His team, Gorge Downwind Champs, was acknowledged the winner — to take home a $4,800 cash prize — by the small group of spectators on the dock. Then Johnson paddled toward the beach, wondering aloud if there was any drinking water nearby.
“I’m so thirsty,” he called out.
Northwest Maritime Center staffer Barb Trailer and her crew handed him a pitcher full, and after a good quaff, Johnson picked up his boat.
Bystanders tried to help, but “I got it,” he told them, toting the sliver of a craft to its parking spot beside the maritime center.

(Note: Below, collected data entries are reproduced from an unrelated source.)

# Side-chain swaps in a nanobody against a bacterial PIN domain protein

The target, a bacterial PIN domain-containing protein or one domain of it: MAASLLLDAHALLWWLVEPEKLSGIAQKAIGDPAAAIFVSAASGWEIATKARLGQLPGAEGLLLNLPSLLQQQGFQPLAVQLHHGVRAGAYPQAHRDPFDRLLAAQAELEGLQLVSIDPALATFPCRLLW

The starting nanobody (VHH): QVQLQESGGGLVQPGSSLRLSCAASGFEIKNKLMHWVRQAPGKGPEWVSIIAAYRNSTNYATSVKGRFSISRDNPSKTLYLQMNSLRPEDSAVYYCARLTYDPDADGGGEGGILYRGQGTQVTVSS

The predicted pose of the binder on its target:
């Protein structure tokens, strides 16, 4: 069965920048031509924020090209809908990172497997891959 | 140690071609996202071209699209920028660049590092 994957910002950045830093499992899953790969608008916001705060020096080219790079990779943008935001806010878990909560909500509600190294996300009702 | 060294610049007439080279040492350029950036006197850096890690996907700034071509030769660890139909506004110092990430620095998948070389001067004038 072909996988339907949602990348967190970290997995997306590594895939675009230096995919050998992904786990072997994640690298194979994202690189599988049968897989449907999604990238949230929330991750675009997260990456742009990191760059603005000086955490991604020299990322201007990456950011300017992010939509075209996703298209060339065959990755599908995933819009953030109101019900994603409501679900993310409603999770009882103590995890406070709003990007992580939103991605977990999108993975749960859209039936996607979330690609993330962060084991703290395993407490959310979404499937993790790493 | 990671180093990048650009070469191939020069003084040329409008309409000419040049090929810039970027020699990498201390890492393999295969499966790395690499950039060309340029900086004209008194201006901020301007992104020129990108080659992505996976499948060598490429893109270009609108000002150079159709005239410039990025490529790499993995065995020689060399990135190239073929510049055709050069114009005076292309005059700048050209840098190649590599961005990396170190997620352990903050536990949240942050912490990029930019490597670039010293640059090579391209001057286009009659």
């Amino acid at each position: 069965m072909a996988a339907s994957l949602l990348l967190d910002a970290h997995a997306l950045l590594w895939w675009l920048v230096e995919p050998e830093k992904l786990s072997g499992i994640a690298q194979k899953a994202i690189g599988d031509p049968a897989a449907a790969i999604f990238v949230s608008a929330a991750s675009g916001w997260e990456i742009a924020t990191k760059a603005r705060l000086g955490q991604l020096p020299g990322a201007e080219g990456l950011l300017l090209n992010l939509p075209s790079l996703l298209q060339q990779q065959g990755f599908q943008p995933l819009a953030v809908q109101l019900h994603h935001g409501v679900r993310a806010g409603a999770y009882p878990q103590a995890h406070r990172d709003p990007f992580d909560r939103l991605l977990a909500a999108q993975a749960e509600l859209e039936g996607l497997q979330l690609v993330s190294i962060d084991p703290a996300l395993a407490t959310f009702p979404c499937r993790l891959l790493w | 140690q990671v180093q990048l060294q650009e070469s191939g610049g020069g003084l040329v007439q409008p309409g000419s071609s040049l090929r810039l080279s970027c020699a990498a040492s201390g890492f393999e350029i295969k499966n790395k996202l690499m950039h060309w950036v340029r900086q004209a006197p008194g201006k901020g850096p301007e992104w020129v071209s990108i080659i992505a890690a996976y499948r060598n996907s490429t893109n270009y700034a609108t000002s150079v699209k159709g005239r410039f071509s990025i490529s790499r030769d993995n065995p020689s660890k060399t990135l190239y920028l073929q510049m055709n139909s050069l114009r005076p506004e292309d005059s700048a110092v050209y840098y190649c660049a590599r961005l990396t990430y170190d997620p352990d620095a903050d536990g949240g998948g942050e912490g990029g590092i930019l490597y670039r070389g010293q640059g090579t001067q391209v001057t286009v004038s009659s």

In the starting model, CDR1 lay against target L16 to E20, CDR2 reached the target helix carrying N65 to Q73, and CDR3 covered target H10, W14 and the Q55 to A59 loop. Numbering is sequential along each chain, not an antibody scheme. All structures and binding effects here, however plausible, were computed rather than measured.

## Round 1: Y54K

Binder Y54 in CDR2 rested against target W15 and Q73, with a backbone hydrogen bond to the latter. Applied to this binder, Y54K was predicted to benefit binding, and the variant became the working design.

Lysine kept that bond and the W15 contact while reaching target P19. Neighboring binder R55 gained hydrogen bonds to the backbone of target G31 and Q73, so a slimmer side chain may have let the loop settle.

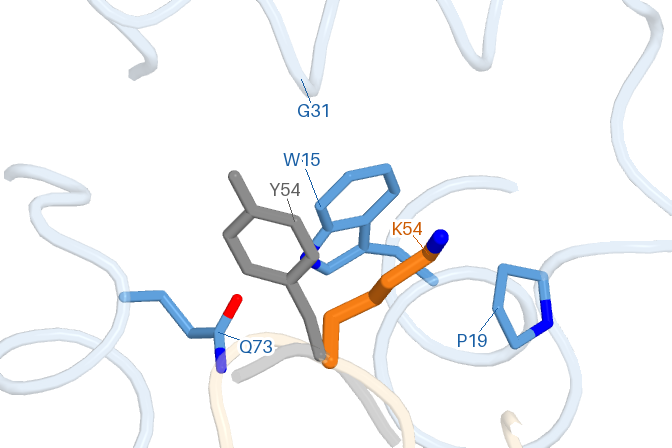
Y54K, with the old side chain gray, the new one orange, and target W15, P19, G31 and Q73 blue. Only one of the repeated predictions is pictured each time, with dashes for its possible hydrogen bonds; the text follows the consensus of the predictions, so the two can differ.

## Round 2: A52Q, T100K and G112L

“I ran out of water two hours ago,” Johnson, 45, admitted.
After a hot shower at the center, he walked out on the dock to await the next dot on the horizon: rower Ken Deem, who glided his 24-foot Maas Aero shell in at 5:20 a.m. Deem, who is from Tacoma, is the rower of Team Wave Forager, and had his wife and family members cheering his 10-hour, 20-minute voyage.
Minutes later came rain, wind and more finishers: Team Dad, aka Andrew McEwan of White Salmon, brought his Thunderbolt X kayak in at 6:19 a.m. Team Ono Grinds, Patrick Hwang of Seattle, pedaled his outrigger canoe in at 6:47 a.m.
The next half-hour brought five more teams to the dock including Seattle’s Tamatoa Northwest, with six people paddling a Malolo OC6 canoe, and Justin and Sienna Schaay of Charleston, S.C., paddling their Epic double kayak.
Mignon Fontonelle, 49, of Seattle was the first solo female to finish the race, paddling her outrigger canoe straight to the dock at 9:18 a.m.
A little over an hour later came the first standup paddleboard racer, Karl Kruger of Mustang Survival’s Team Ocean Watch. The Eastsound resident propelled his 17-foot-6-inch Bark SUP to Port Townsend in 15 hours and 26 minutes.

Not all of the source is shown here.